Selling an article at a profit of 20%, Aman receives Rs. 400 more than if he sells it at a loss of 20%. What is the cost price of the article?

Introduction / Context:
This question compares two different selling scenarios of the same article: one with a 20% profit and the other with a 20% loss. The difference between the two selling prices is given in rupees. This is a classic type of problem where we can exploit the symmetry in percentages above and below cost price to derive the cost price using a simple linear equation.

Given Data / Assumptions:

• Profit scenario: article is sold at 20% profit.
• Loss scenario: article is sold at 20% loss.
• Difference in selling prices between the two scenarios = Rs. 400.
• The underlying cost price is the same in both scenarios.
• We must find the cost price (CP) of the article.

Concept / Approach:
Let CP be C. When sold at 20% profit, the selling price is 1.20C. When sold at 20% loss, the selling price is 0.80C. The difference between these two selling prices is given as Rs. 400. Therefore, 1.20C - 0.80C = 0.40C must equal 400. Solving this simple equation gives us the cost price.
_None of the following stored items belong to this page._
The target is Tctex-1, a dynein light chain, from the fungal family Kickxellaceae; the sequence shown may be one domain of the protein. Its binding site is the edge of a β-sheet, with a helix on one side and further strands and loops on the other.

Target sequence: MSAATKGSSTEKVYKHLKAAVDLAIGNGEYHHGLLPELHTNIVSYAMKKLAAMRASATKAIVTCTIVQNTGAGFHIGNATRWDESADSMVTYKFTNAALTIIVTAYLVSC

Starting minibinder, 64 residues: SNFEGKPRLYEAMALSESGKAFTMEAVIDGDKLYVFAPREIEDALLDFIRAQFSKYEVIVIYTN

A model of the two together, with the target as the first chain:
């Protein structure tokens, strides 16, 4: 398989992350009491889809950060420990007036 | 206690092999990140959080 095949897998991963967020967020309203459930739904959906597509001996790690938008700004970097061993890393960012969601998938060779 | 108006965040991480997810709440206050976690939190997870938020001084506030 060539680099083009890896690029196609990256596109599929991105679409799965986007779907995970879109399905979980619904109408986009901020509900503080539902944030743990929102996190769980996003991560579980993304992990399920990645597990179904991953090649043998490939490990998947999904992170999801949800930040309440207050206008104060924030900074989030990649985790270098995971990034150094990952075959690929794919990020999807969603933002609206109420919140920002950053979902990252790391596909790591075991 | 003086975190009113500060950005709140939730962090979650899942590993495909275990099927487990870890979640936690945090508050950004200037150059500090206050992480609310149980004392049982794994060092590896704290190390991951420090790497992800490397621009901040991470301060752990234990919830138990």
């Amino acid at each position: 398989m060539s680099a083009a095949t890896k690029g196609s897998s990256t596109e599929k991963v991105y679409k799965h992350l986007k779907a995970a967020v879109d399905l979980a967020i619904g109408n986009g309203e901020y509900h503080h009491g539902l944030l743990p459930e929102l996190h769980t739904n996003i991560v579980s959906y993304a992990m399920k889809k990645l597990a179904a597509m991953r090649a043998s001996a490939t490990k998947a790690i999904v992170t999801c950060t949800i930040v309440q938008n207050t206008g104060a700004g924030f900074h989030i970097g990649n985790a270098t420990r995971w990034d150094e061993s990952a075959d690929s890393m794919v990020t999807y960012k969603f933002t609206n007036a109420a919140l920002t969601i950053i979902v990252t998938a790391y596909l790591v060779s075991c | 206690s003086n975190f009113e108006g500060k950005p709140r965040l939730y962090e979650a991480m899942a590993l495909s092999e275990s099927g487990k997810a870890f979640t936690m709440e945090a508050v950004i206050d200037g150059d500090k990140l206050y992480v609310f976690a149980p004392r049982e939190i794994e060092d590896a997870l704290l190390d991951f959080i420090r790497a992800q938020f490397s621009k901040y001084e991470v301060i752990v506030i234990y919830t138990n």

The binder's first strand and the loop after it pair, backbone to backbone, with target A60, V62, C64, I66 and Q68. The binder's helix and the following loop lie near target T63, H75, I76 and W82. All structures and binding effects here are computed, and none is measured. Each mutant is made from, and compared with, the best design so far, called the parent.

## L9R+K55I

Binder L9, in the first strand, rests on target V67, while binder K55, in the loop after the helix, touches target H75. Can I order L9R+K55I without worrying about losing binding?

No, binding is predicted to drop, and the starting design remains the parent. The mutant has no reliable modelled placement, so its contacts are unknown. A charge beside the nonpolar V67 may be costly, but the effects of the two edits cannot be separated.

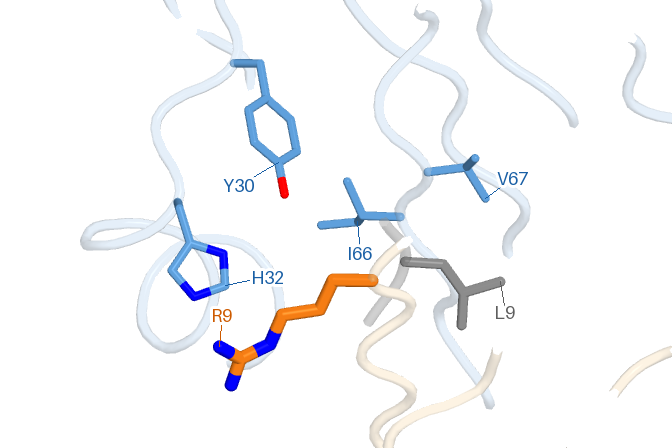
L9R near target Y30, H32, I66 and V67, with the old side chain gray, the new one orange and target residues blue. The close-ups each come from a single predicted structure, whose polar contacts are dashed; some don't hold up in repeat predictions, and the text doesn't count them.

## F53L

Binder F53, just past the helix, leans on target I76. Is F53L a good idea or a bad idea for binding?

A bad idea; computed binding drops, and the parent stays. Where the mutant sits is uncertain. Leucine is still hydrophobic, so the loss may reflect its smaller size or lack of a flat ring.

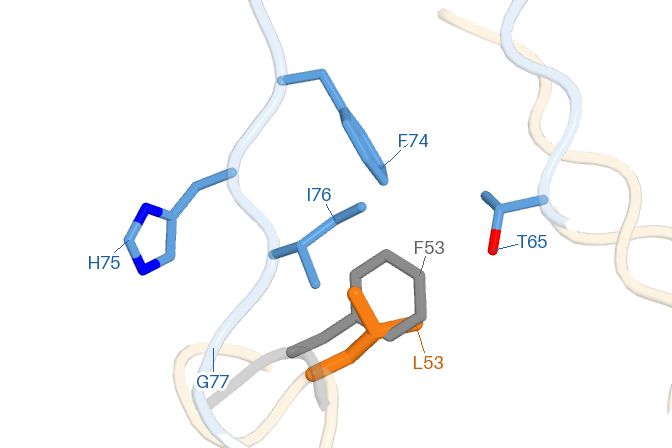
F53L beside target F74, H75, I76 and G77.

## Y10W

Because the percentages are symmetrically placed around the cost price, the difference comes out as a neat fraction of CP.

Step-by-Step Solution:
Step 1: Let cost price be C rupees. Step 2: Selling price at 20% profit, SP1 = C * (1 + 20/100) = 1.20C. Step 3: Selling price at 20% loss, SP2 = C * (1 - 20/100) = 0.80C. Step 4: Given that SP1 - SP2 = Rs. 400. Step 5: Substitute SP1 and SP2: 1.20C - 0.80C = 400. Step 6: Simplify left side: (1.20 - 0.80)C = 0.40C. Step 7: So 0.40C = 400. Step 8: Therefore, C = 400 / 0.40 = 400 * (10 / 4) = 400 * 2.5 = 1,000.

Verification / Alternative check:
If CP = Rs. 1,000, then SP1 at 20% profit = 1.20 * 1,000 = Rs. 1,200. SP2 at 20% loss = 0.80 * 1,000 = Rs. 800. Difference between the two selling prices = 1,200 - 800 = Rs. 400, which matches the given information exactly and confirms the cost price.

Why Other Options Are Wrong:
If CP were Rs. 900, for example, the difference in selling prices would be 0.40 * 900 = Rs. 360, not 400. Similarly, cost prices of Rs. 1,020, Rs. 1,140 or Rs. 1,210 would lead to differences of 0.40C that are not equal to Rs. 400. Only Rs. 1,000 makes 0.40C exactly equal to 400.

Common Pitfalls:
Some learners wrongly take 20% of Rs. 400 or try to treat 400 as a percentage directly. Others confuse the base for percentages and do not realise that both 20% profit and 20% loss are taken on the same cost price. Writing out both selling prices in terms of cost price and then subtracting them is the cleanest and most reliable method.

Final Answer:
The cost price of the article is Rs. 1000.